Alpha-Untereinheiten und konstitutive proteolytisch aktive Untereinheiten des 20S- Proteasoms als Zielantigene bei Autoimmunerkrankungen

Abstract

Für die routinemäßige Untersuchung von Patientenseren auf anti-proteasomale Autoantikörper wurden die Testsysteme ELISA und Immunoblot auf der Basis humaner Erythrozytenproteasomen standardisiert und etabliert. Die Spezifität bezogen auf gesunde Blutspender betrug 97,6% für den ELISA bzw. 90,9% für den Immunoblot. Vergleichende Untersuchungen von Seren mit beiden Immunoassays ergaben eine Übereinstimmung der Ergebnisse in 85% und deuten auf einen linearen Charakter der meisten proteasomalen Epitope hin. In einem orientierenden Screening von rheumatologischen Patienten mit den weiterentwickelten Testsystemen wurden bei Patienten mit undifferenzierter Kollagenose (UCTD) in 38,5% der Fälle anti-proteasomale Antikörper gefunden. Im Gegensatz dazu waren die Testsensitivitäten bei anderen Kollagenosen geringer als in der Literatur beschrieben, der Anteil positiver Seren im Immunoblot betrug beim primären Sjögren-Syndrom 23,1%, bei SLE 12,1% und bei autoimmuner Myositis 0%. Die Charakterisierung der Immunoblotbanden von Patienten mit rheumatologischen Erkrankungen zeigte eine große Diversität der anti-proteasomalen Immunantwort mit einer Dominanz der α-Untereinheiten, vor allem von α3(C9). Krankheitsspezifische Reaktionsmuster konnten nur tendenziell festgestellt werden. Bei SLE-Patienten richteten sich 75% der stark anti-proteasomalen Reaktionen gegen α3(C9), bei UCTD dagegen wurde eine Reaktion gegen α3(C9) nicht beobachtet. Durch zweidimensionale Immunoblotanalyse (NEPHGE) gelang die Identifizierung von neun proteasomalen Untereinheiten als Autoantigen. Dabei handelt es sich um die sechs a-Untereinheiten C2 (a6), C9 (a3), C8 (a7), C3 (a2), Iota (a1) und Zeta (a5) sowie die drei b-Untereinheiten Delta (b1), Z (b2) und b2 i (MECL1). Für die α-Untereinheiten α1 (Iota), a2 (C3) und α5 (Zeta), sowie für die β-Untereinheiten β1 (Delta) und b2 i (MECL1) ist dies der erste Nachweis einer gegen sie gerichteten autoimmunen B-Zell-Reaktion.

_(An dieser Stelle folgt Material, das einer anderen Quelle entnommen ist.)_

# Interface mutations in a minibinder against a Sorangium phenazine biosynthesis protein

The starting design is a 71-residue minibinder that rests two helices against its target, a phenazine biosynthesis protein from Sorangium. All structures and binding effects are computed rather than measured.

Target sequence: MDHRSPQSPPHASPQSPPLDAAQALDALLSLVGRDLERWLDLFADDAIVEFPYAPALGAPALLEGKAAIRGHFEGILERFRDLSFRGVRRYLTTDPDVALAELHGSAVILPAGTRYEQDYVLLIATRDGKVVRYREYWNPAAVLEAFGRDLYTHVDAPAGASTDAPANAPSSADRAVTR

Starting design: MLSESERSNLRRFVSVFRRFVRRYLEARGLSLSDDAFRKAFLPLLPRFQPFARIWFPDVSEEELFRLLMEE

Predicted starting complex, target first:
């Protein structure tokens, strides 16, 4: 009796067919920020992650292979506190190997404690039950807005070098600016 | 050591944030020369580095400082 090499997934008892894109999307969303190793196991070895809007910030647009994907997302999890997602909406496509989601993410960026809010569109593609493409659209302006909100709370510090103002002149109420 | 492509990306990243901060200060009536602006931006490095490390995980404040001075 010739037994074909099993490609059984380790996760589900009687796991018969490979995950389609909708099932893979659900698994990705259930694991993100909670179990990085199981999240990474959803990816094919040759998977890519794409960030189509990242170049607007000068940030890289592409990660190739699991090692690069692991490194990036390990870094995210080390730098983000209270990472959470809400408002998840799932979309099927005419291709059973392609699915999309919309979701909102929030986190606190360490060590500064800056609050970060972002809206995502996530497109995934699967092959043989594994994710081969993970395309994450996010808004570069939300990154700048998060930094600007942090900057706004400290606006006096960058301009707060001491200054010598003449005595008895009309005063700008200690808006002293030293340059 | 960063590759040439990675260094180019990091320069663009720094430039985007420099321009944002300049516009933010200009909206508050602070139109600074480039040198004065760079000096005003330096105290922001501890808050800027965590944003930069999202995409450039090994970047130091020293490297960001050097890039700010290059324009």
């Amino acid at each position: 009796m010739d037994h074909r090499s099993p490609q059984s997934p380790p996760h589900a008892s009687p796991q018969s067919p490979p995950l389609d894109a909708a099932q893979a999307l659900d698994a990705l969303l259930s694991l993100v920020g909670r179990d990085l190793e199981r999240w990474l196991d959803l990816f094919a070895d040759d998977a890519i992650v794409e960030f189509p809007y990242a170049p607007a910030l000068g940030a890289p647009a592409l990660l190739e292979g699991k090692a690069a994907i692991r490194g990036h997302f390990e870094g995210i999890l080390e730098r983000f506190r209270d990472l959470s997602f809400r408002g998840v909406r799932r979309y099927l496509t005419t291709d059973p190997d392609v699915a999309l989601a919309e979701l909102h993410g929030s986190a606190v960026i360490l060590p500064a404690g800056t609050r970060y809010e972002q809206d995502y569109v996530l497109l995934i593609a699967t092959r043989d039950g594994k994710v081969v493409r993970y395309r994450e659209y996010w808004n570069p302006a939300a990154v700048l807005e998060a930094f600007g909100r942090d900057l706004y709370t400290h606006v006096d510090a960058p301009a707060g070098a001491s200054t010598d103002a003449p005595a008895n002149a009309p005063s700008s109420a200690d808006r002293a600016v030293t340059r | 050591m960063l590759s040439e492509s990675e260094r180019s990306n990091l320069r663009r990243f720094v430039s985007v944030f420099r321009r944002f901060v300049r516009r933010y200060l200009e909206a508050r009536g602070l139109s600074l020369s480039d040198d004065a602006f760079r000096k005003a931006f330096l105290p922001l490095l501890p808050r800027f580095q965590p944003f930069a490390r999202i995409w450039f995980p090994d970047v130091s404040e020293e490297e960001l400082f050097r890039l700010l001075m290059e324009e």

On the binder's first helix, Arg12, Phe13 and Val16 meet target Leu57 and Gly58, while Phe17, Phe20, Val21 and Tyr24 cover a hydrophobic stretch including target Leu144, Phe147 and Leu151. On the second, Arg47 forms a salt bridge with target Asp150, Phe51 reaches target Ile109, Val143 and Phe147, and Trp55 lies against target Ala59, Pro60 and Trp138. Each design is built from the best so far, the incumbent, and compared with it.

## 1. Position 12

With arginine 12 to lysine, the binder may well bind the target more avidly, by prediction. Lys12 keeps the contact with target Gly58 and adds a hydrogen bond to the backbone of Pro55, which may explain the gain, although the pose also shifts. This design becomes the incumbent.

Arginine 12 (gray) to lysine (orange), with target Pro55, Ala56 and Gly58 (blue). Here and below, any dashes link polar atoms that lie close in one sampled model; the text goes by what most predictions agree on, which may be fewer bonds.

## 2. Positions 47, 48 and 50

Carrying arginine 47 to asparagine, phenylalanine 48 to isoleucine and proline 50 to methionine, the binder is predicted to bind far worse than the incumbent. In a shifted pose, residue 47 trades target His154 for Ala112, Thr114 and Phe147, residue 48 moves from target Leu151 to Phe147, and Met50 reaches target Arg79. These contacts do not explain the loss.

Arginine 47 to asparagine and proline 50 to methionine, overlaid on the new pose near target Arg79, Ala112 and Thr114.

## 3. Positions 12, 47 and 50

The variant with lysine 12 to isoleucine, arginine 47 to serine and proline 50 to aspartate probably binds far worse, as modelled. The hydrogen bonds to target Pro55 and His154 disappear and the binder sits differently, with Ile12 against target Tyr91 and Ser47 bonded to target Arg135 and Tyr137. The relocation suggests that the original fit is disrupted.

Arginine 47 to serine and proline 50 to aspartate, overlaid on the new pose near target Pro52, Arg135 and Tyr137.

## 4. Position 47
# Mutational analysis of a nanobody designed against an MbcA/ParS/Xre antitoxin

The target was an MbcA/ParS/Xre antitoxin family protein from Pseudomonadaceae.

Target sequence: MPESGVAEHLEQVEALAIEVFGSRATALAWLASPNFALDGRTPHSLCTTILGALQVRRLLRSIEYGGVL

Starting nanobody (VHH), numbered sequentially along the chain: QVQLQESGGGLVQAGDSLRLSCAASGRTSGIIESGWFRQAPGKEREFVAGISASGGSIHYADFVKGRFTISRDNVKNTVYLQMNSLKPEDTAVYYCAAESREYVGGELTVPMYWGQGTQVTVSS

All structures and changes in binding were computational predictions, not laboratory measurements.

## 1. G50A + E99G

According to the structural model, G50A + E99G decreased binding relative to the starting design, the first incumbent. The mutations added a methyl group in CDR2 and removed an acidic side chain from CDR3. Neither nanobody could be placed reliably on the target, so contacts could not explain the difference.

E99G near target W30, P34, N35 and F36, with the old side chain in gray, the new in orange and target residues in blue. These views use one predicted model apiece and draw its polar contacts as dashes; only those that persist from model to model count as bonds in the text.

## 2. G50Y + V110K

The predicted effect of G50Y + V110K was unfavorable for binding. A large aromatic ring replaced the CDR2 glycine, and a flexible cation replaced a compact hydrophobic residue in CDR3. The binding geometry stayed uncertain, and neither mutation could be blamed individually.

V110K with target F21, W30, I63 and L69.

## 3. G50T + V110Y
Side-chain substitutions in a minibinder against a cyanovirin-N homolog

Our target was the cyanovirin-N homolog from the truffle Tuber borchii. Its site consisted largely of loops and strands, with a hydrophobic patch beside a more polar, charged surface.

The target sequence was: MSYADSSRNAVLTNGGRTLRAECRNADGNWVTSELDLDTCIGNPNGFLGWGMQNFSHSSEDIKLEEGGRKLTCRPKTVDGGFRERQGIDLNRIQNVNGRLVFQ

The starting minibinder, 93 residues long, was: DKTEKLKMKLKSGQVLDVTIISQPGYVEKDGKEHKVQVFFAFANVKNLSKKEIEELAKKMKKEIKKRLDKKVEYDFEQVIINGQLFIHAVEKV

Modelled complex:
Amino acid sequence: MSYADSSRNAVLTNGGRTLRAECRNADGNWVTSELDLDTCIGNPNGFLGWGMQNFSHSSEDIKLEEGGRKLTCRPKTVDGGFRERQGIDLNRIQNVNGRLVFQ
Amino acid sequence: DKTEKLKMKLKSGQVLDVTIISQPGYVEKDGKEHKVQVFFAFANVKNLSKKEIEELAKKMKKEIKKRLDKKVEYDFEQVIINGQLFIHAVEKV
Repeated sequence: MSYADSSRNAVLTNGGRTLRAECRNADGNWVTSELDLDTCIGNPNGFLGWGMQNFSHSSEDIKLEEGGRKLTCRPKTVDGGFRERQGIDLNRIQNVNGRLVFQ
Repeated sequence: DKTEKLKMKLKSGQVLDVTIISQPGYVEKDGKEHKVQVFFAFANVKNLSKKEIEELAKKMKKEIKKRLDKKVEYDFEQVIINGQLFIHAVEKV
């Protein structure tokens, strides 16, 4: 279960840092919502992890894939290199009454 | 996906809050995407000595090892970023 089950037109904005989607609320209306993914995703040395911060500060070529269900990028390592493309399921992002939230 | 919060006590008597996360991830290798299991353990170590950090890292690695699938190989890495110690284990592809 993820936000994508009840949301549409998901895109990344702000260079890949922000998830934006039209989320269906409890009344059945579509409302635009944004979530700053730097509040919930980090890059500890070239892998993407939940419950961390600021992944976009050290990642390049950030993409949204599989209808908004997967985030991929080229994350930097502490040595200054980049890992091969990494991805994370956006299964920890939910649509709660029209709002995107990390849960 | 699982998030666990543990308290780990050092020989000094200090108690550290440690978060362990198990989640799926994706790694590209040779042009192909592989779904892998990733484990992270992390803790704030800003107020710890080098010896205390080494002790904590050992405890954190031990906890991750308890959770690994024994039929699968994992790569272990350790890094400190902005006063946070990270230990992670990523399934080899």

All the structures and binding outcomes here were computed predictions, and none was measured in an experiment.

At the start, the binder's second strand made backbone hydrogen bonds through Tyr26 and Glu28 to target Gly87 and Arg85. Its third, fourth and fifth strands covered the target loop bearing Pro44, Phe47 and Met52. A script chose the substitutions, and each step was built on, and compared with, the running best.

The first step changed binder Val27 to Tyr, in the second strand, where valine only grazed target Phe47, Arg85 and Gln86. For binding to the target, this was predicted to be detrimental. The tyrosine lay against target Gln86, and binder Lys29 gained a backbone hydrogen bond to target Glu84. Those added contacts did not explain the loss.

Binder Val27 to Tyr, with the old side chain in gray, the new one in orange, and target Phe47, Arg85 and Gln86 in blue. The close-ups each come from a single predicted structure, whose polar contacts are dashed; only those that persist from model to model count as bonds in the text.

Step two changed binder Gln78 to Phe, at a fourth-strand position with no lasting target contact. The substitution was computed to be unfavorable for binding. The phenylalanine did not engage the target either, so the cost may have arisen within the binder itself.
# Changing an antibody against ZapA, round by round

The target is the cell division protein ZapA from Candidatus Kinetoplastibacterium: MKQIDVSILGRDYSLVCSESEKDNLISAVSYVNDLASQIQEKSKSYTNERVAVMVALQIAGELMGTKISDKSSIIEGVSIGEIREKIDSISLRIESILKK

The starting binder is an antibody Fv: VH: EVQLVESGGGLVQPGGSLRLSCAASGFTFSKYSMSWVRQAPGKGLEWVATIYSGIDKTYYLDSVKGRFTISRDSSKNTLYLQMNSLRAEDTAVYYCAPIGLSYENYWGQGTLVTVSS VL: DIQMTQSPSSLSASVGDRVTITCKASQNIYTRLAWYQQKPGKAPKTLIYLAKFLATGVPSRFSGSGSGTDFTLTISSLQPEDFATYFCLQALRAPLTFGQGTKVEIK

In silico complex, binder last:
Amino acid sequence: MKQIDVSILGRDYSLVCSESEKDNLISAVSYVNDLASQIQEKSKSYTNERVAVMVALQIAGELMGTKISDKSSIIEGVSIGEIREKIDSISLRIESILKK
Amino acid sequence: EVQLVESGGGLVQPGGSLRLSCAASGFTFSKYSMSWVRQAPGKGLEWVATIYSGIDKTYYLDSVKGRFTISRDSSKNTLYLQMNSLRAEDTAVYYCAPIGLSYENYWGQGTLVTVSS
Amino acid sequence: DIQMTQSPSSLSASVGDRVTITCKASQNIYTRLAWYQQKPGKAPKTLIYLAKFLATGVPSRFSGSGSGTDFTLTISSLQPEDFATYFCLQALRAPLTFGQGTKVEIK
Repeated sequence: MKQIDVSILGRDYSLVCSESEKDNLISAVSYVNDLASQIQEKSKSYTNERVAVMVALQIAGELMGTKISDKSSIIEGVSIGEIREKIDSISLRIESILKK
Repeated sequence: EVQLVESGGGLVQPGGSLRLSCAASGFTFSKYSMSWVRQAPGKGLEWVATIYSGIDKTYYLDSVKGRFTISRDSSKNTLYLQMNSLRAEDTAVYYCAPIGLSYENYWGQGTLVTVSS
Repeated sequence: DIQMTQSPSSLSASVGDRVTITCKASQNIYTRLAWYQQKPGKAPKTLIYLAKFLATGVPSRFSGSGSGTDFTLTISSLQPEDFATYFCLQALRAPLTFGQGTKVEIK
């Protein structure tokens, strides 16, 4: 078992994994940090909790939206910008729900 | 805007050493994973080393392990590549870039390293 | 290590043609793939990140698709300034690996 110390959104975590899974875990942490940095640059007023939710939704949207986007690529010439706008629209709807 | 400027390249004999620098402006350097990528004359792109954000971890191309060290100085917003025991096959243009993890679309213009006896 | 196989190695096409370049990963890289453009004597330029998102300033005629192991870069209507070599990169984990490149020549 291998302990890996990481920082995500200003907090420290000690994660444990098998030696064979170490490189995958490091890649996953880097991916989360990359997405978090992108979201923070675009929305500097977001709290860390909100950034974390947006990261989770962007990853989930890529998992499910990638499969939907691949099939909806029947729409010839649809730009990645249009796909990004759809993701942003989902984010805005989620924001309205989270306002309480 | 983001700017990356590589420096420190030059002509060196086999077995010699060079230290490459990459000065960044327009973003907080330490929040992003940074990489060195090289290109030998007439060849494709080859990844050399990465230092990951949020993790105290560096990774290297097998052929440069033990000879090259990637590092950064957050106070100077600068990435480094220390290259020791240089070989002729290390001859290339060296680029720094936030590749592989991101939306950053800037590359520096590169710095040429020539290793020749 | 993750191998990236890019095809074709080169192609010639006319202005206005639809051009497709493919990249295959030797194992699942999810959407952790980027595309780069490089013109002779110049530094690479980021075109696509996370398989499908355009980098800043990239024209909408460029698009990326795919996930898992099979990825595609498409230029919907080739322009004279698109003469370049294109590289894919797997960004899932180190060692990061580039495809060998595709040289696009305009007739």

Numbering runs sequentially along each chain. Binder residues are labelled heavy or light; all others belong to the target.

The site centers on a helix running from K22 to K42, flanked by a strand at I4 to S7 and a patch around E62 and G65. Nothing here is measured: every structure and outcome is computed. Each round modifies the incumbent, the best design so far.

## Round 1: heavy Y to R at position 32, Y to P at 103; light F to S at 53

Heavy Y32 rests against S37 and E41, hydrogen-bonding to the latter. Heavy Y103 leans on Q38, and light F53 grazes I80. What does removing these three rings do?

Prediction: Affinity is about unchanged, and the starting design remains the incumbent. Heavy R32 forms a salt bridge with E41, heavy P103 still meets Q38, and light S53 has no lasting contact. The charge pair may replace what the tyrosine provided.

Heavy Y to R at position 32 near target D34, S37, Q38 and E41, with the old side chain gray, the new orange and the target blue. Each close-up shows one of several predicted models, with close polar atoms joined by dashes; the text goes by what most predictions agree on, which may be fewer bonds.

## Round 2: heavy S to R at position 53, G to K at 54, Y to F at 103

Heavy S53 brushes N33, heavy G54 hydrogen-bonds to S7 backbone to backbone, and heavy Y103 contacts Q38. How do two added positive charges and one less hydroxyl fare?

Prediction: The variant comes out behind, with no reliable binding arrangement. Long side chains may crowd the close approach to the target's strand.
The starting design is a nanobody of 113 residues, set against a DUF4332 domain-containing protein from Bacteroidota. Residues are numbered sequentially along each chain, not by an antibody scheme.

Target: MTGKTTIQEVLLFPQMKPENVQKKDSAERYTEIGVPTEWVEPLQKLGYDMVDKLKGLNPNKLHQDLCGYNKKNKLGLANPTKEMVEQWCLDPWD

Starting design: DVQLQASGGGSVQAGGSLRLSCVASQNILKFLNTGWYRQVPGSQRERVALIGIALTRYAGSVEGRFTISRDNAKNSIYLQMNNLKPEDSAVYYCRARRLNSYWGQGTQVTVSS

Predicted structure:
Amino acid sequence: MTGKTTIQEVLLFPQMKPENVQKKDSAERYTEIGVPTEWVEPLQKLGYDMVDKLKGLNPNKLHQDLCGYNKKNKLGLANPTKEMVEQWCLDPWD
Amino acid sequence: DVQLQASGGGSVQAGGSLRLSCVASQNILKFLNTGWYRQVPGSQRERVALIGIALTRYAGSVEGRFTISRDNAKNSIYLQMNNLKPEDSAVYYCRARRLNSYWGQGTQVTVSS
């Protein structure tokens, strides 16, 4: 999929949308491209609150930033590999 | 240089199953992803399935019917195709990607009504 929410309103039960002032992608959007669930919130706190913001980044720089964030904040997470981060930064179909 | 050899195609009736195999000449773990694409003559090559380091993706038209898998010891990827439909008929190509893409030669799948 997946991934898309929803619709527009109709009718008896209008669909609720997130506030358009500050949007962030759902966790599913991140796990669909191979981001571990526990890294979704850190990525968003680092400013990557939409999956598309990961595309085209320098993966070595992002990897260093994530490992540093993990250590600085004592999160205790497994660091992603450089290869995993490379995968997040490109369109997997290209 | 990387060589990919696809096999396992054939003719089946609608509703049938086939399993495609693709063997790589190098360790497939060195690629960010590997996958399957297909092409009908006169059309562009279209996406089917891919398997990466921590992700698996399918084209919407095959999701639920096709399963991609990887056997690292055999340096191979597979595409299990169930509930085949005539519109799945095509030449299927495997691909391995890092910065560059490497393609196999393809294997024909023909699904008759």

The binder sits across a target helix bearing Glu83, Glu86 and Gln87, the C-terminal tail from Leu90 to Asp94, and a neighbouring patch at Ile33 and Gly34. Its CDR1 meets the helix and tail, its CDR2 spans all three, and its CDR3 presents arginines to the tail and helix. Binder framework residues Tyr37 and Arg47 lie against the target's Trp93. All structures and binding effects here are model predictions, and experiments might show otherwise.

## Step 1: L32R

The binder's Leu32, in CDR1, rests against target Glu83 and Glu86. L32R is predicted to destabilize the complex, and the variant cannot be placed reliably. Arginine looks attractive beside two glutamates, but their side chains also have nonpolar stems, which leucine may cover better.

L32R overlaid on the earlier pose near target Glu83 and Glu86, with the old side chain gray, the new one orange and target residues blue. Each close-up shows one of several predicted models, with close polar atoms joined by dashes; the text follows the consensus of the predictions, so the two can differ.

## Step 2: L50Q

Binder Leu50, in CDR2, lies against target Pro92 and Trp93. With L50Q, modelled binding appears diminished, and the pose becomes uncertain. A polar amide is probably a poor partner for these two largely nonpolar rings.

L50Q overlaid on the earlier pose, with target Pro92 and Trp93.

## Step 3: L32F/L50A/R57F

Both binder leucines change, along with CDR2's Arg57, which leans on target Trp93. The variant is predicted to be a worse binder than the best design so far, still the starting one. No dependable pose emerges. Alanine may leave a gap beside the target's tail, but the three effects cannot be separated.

One aim of the present study was to establish a more standardized anti- proteasomal ELISA and anti-proteasomal immunoblot based on proteasomes from human erythrocytes to enable the routine screening of patients for autoantibodies against proteasomal subunits. The improved ELISA had a specifity of 97,6% in blood donors , the immunoblot´s specifity was 90,9%. Comparing the results of both test systems, there was a high concordance (85%), therefore a linear character of most proteasomal epitopes can be assumed. The modified tests were applied in a screening of rheumatologic patients. Anti-proteasomal antibodies were found in 38,5 % of patients with undifferentiated collagenous tissue disease (UCTD). Patient groups with other collagenous tissue diseases showed relatively low test sensitivities compared to former results described in literature. The percentage of positive sera was 23,1% (primary Sjögren´s syndrome), 12.1% (systemic Lupus erythematodus) and 0% (autoimmune myositis). Careful characterization of the patient´s immunoblot patterns showed a great diversity of the anti-proteasomal immune response with reactions predominantly directed against α-subunits, especially α3 (C9). There were only weak hints for disease specific immunoblot reactions. So in SLE patients 75% of the strong anti-proteasomal reactions were directed against α3 (C9), while in patients with UCTD no reaction against α3 (C9) was found. Using two-dimensional immunoblot analysis, nine proteasomal subunits were identified as autoantigens: the six α-subunits α6 (C2), α3 (C9), α7 (C8), α2 (C3), α1 (Iota) and α5 (Zeta) as well as the three β-subunits β1 (Delta), β2 (Z) and β2i (MECL1). The present study provides the first evidence of a B-cell response against α-subunits α2 (C3), α1 (Iota), and α5 (Zeta) and against β-subunits β1 (Delta) and β2i (MECL1).